Saves the annotation information in a single PNG file the Downloads folder. In the saved PNG file, the annotatedObject layer for each label is saved in its one of the RGB channels in the PNG file. If there are more than 3 labels, more channels are needed. In this case, another empty RGBA image is tiled alongside the original one in the same annotation PNG file until all label layers are saved.

importTiles(data, id, pngData, options)

reads the annotation files saved under the annotationURL directory and creates the corresponding visualization, annotatedObjects, and objectVisualization Layers for each label in the annotator label list (this.labels).

Input arguments:

  • data: the list of full paths of the annotation files.
  • id: the annotation file number in the data list.
  • pngData: the meta data read from the
  • options: an optional argument defining the onerror function to be executed if the an error event is triggered.

Other Considerations

Updating your list of labels

You may update your list of labels in the input JSON file by adding or removing labels.

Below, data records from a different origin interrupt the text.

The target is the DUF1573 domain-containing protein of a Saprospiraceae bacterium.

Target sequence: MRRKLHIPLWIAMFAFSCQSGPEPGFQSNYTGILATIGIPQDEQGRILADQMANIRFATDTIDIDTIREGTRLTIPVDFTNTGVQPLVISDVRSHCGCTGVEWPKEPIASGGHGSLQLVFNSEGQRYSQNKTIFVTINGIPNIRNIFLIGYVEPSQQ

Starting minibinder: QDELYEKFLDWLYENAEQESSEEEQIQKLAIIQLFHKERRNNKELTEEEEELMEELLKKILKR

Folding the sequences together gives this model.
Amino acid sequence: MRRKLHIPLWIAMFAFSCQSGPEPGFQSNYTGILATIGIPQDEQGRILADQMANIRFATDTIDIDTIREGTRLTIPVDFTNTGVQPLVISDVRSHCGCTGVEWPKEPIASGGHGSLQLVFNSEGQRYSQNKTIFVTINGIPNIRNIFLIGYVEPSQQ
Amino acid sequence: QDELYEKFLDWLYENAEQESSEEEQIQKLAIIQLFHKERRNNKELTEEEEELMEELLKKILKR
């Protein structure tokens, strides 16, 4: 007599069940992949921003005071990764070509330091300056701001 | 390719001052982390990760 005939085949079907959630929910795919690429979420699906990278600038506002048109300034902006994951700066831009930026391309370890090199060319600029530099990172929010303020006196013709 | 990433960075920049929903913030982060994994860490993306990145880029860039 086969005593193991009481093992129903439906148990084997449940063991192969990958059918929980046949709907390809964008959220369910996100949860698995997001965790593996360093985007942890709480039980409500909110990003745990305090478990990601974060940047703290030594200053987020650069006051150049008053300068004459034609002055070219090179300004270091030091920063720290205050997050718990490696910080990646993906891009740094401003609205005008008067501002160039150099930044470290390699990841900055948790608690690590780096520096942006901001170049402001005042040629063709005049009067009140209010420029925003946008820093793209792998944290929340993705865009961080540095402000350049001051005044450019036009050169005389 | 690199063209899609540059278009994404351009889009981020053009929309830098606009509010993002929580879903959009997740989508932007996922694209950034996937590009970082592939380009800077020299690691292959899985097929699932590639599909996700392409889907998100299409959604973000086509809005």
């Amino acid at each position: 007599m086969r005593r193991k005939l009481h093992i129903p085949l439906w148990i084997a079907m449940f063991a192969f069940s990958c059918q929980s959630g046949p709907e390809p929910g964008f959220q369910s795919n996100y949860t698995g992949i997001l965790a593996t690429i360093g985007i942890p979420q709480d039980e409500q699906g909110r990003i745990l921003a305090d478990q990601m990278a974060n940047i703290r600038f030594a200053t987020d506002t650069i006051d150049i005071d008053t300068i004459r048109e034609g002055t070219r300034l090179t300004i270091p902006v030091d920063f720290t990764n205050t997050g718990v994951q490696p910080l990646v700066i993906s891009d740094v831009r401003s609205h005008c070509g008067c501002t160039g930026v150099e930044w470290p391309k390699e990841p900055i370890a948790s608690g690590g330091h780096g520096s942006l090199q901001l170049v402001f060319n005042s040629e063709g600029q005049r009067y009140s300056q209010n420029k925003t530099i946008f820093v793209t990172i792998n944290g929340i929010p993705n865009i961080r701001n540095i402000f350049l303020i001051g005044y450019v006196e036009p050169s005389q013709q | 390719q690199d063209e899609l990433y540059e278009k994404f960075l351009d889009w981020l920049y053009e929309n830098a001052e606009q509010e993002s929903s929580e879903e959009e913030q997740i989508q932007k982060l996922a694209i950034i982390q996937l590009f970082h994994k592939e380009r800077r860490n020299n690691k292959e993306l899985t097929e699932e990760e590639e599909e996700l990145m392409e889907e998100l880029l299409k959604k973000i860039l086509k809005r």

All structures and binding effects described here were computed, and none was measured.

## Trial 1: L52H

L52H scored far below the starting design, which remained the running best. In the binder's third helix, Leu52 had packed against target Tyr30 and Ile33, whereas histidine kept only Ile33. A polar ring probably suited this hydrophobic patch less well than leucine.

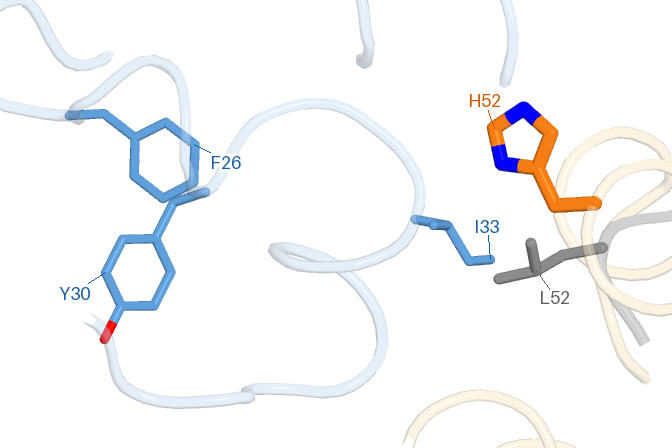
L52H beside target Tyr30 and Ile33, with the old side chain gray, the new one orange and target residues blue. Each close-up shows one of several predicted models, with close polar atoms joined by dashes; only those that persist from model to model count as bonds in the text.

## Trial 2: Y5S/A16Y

However, the background label must remain as the first label item.

References

[1] Pongsate Tangseng, Zhipeng Wu, Kota Yamaguchi. Looking at Outfits to Parse Clothing. http://arxiv.org/abs/1703.01386v1 arXiv:1703.01386 [cs.CV], March 2017. Retrieved: June, 2017.

[2] Radhakrishna Achanta, Appu Shaji, Kevin Smith, Aurelien Lucchi, Pascal Fua, and Sabine Süsstrunk, SLIC Superpixels Compared to State-of-the-art Superpixel Methods, IEEE Transactions on Pattern Analysis and Machine Intelligence, vol. 34, num. 11, p. 2274 - 2282, May 2012.